* Dataset extract *
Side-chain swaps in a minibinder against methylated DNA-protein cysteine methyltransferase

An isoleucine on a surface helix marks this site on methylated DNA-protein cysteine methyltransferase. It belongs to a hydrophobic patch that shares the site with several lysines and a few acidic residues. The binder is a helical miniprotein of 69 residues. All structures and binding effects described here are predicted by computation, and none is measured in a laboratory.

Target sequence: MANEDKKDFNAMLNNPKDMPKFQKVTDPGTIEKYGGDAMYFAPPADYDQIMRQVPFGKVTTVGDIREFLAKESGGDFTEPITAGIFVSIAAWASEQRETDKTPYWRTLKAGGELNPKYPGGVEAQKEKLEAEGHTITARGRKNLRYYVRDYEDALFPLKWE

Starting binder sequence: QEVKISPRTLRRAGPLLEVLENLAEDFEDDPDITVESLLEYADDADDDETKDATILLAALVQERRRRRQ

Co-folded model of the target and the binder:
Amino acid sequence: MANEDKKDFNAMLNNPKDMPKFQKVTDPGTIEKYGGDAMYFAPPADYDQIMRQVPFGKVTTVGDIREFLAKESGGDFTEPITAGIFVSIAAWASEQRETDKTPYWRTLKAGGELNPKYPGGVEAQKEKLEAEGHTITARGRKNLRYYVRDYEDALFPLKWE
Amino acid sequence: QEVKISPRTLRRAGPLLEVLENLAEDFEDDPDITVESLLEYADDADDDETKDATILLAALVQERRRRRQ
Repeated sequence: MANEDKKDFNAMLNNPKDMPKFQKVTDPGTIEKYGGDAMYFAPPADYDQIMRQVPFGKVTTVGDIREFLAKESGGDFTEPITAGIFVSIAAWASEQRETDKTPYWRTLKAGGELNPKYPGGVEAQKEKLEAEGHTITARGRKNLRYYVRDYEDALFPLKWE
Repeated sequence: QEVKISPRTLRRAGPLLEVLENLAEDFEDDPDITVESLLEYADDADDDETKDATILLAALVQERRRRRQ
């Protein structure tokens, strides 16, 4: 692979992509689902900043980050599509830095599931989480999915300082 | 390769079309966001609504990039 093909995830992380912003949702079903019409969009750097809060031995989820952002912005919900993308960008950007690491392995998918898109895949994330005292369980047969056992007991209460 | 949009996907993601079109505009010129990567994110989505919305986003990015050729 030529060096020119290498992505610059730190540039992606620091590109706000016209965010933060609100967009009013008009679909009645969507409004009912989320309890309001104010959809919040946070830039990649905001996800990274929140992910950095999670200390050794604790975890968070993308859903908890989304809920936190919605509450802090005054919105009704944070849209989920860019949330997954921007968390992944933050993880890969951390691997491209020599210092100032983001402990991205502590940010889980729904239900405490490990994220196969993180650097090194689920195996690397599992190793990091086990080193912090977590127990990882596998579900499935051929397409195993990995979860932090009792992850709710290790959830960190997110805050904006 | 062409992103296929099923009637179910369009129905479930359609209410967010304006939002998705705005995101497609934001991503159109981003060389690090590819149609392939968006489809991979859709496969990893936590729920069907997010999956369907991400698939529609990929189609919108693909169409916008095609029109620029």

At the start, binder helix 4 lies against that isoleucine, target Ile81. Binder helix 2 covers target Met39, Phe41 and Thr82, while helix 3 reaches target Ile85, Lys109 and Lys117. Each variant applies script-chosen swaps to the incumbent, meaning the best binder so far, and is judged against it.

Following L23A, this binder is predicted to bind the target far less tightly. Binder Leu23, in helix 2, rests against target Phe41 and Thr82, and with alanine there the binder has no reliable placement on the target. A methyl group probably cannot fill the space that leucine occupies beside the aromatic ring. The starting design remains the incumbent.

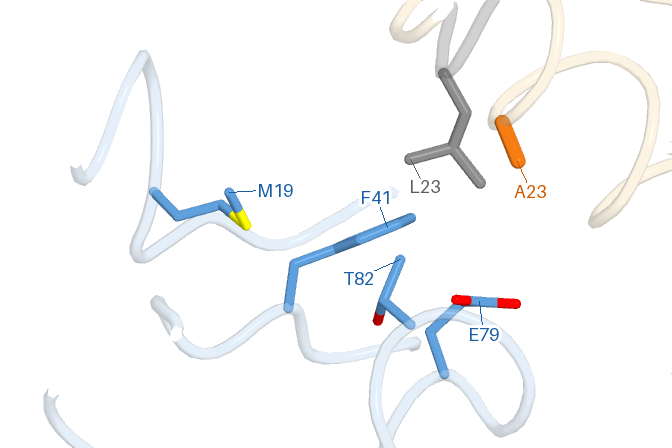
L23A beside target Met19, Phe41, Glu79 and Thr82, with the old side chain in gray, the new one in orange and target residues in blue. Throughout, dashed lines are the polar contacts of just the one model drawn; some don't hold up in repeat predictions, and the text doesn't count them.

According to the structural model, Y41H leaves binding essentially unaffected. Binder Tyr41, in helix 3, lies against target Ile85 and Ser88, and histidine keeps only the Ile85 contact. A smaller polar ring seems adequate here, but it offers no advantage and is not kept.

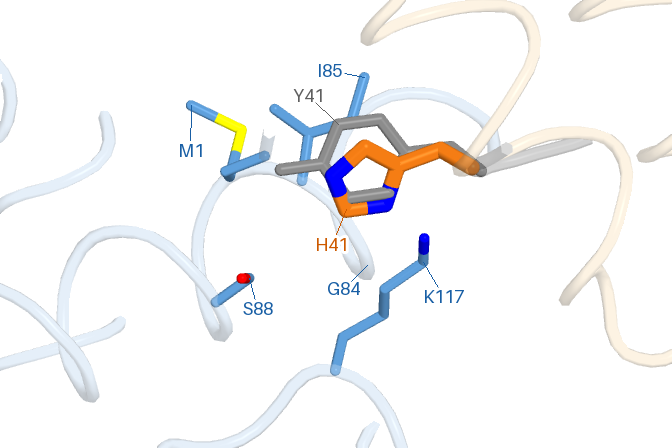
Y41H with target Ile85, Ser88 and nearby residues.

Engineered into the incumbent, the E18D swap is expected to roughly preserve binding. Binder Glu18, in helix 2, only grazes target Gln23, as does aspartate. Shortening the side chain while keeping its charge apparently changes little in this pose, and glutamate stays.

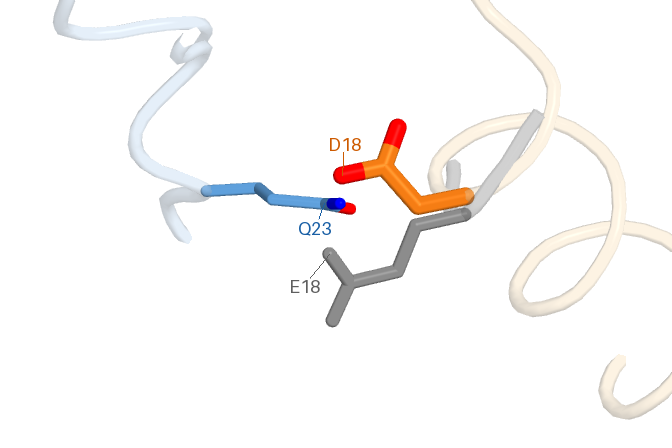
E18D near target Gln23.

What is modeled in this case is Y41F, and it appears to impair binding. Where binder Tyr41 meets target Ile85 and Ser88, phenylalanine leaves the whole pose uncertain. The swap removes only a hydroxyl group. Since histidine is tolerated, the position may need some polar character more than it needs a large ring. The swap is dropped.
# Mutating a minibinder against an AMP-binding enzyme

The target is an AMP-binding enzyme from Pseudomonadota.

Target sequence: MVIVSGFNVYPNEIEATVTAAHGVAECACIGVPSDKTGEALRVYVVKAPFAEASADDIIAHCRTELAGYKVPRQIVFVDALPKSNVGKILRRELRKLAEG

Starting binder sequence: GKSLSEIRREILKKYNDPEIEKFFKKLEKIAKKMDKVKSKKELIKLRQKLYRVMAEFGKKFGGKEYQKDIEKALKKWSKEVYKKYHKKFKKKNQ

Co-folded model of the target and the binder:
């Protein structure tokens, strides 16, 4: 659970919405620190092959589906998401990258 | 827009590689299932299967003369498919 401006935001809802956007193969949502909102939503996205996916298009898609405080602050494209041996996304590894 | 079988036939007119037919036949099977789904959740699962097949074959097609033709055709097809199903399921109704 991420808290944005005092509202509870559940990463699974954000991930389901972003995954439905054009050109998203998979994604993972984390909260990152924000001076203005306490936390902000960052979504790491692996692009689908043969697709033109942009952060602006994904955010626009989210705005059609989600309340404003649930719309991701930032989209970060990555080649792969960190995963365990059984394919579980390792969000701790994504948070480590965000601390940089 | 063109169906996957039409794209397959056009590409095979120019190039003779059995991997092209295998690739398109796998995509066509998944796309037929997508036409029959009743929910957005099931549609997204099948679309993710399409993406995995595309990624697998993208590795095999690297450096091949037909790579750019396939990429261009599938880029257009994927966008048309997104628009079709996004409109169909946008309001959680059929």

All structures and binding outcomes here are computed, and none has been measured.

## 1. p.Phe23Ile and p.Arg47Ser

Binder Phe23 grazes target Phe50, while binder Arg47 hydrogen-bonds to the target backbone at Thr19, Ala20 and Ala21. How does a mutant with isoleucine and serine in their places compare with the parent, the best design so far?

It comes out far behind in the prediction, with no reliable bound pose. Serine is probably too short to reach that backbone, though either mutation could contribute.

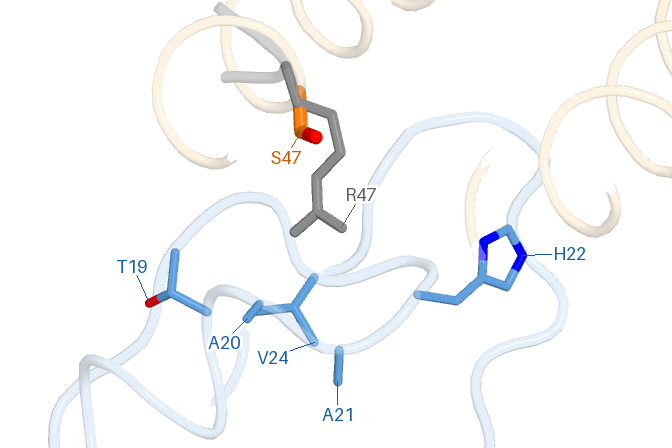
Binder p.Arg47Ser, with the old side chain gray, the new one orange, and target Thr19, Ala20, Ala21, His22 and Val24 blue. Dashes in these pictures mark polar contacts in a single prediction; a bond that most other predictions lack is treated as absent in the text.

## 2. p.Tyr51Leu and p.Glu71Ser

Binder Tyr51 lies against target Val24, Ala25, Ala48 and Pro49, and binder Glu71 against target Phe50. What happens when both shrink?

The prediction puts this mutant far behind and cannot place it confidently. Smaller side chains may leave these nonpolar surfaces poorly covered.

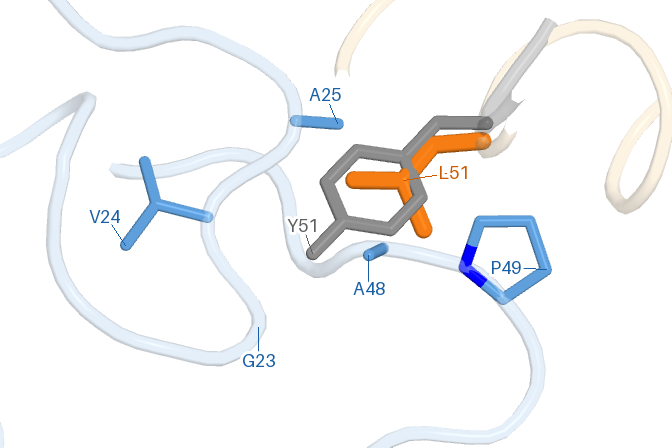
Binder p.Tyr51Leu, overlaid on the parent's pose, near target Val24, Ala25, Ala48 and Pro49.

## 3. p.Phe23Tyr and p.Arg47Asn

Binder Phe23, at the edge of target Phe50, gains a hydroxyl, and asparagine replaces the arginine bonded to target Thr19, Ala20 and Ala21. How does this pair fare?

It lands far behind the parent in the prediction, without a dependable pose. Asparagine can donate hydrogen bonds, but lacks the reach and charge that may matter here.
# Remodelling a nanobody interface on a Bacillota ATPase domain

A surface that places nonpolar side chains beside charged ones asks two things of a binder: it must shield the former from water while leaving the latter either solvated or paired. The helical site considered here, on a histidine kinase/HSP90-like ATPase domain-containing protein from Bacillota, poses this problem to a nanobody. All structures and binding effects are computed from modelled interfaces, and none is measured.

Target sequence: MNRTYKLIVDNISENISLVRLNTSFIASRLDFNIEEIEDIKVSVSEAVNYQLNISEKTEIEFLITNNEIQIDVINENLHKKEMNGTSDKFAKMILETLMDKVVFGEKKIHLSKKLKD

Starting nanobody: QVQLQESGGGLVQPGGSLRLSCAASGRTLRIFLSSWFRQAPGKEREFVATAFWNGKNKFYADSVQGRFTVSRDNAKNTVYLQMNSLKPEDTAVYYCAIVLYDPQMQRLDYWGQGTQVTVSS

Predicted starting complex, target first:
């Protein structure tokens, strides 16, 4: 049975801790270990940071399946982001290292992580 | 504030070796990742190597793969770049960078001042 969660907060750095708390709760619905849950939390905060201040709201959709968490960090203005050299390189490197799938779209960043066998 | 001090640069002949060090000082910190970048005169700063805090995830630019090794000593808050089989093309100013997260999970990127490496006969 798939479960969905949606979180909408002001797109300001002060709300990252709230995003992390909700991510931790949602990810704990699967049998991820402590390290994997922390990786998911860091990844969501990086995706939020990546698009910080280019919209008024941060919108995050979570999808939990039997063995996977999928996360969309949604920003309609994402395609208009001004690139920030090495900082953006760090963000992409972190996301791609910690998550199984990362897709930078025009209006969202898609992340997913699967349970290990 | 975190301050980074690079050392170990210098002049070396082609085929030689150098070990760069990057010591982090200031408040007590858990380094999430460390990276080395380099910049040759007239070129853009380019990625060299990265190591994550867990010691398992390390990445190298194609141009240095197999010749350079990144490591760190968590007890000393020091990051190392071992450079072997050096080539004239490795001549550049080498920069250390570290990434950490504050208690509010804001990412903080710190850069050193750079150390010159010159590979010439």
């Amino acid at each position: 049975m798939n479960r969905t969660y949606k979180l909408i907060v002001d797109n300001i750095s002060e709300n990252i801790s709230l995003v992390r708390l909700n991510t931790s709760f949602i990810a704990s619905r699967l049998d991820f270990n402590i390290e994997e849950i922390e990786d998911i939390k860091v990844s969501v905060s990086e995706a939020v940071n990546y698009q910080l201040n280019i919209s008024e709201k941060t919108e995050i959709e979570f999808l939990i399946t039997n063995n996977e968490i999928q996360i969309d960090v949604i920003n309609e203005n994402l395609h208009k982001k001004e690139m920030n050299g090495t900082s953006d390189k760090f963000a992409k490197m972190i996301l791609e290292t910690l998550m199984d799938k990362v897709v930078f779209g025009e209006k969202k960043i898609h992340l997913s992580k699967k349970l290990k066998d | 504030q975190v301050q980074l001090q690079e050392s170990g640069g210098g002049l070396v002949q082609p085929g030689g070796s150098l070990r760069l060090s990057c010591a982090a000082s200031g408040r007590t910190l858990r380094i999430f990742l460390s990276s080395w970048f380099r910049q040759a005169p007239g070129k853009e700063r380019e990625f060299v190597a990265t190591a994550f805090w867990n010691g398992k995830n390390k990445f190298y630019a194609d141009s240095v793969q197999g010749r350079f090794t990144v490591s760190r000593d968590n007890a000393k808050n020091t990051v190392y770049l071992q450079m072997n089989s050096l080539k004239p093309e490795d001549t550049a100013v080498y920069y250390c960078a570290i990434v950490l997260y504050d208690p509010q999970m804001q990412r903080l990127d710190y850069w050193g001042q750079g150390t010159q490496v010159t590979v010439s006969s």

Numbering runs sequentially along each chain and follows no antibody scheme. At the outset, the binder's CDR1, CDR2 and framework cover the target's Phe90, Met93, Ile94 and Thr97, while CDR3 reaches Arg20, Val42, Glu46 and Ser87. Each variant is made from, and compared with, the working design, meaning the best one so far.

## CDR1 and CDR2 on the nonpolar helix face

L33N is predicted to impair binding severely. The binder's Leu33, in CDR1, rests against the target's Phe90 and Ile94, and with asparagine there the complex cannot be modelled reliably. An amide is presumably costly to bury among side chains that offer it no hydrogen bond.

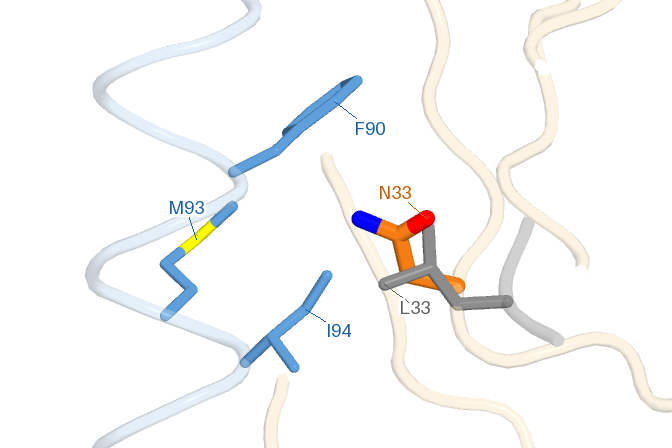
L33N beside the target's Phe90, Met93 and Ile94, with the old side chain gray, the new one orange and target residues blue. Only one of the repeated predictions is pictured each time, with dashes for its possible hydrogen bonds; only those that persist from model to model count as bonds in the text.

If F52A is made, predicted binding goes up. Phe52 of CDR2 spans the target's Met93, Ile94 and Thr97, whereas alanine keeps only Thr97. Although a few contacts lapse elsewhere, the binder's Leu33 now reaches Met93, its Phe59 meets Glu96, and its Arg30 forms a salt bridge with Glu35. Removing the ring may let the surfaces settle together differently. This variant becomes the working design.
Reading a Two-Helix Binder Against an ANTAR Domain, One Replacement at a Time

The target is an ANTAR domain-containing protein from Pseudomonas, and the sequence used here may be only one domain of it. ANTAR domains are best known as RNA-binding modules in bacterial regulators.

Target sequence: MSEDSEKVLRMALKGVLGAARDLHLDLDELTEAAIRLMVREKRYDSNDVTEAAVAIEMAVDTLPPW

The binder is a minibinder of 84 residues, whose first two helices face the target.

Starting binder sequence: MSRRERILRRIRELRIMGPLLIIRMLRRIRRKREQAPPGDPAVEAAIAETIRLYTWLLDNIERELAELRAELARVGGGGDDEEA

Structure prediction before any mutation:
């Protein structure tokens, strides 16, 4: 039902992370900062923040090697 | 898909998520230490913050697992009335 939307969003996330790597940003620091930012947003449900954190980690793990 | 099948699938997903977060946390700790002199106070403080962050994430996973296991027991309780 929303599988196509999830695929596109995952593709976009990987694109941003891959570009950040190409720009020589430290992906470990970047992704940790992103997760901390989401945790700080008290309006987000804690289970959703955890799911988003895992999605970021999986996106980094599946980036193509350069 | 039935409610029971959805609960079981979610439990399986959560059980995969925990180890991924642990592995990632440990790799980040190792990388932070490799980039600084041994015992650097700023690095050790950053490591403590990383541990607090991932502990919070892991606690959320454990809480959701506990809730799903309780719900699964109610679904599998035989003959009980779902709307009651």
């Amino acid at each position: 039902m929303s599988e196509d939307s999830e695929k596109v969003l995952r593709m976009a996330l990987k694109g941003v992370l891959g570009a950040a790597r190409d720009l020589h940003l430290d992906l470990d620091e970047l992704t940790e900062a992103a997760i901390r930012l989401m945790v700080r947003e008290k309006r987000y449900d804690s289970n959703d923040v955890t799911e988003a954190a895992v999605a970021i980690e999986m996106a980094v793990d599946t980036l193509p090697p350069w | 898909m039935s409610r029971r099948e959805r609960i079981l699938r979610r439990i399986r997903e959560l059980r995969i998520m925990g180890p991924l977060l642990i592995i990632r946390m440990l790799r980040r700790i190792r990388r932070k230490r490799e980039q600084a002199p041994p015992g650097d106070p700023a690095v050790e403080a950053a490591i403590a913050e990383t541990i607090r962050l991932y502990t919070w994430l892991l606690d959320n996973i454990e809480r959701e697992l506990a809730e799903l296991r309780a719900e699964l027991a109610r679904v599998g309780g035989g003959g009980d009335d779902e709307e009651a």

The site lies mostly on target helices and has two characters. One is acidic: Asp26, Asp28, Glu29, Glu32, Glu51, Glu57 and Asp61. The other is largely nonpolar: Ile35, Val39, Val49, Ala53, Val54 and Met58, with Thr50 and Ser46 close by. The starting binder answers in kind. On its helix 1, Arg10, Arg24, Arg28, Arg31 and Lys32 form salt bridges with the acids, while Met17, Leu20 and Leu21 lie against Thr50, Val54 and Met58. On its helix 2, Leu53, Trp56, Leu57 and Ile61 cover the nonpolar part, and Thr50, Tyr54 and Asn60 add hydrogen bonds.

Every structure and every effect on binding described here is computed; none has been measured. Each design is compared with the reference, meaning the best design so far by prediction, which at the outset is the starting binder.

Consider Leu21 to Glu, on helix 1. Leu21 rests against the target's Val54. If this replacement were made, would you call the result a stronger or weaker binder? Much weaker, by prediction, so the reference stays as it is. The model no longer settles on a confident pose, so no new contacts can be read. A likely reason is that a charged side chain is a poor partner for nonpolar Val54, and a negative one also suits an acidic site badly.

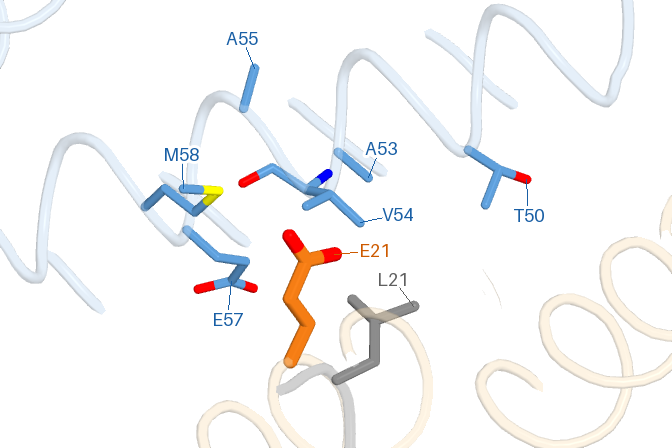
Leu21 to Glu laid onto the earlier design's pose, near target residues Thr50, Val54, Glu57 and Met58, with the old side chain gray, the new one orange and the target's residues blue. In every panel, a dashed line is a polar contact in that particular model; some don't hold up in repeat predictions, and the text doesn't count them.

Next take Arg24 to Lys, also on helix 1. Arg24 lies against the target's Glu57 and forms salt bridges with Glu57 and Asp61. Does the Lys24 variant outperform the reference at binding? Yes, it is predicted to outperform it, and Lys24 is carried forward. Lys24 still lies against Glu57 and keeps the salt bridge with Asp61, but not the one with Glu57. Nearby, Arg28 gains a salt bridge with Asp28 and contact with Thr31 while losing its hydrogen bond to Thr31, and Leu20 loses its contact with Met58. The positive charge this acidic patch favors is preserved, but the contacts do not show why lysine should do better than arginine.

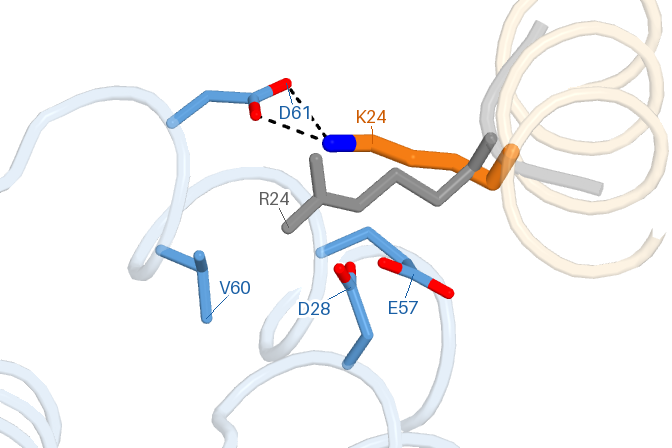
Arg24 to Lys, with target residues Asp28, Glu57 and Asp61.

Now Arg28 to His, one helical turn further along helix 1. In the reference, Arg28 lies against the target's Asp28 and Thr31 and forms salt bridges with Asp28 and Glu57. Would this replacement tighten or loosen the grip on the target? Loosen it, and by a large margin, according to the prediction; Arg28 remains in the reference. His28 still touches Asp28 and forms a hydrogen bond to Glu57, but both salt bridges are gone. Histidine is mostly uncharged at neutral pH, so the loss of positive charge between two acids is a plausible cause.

* What is being asked *
What the task asks for is a word-for-word repeat of the lines above, from the first through the one containing "An isoleucine on".

* Answer space *
Side-chain swaps in a minibinder against methylated DNA-protein cysteine methyltransferase

An isoleucine on a surface helix marks this site on methylated DNA-protein cysteine methyltransferase. It belongs to a hydrophobic patch that shares the site with several lysines and a few acidic residues. The binder is a helical miniprotein of 69 residues. All structures and binding effects described here are predicted by computation, and none is measured in a laboratory.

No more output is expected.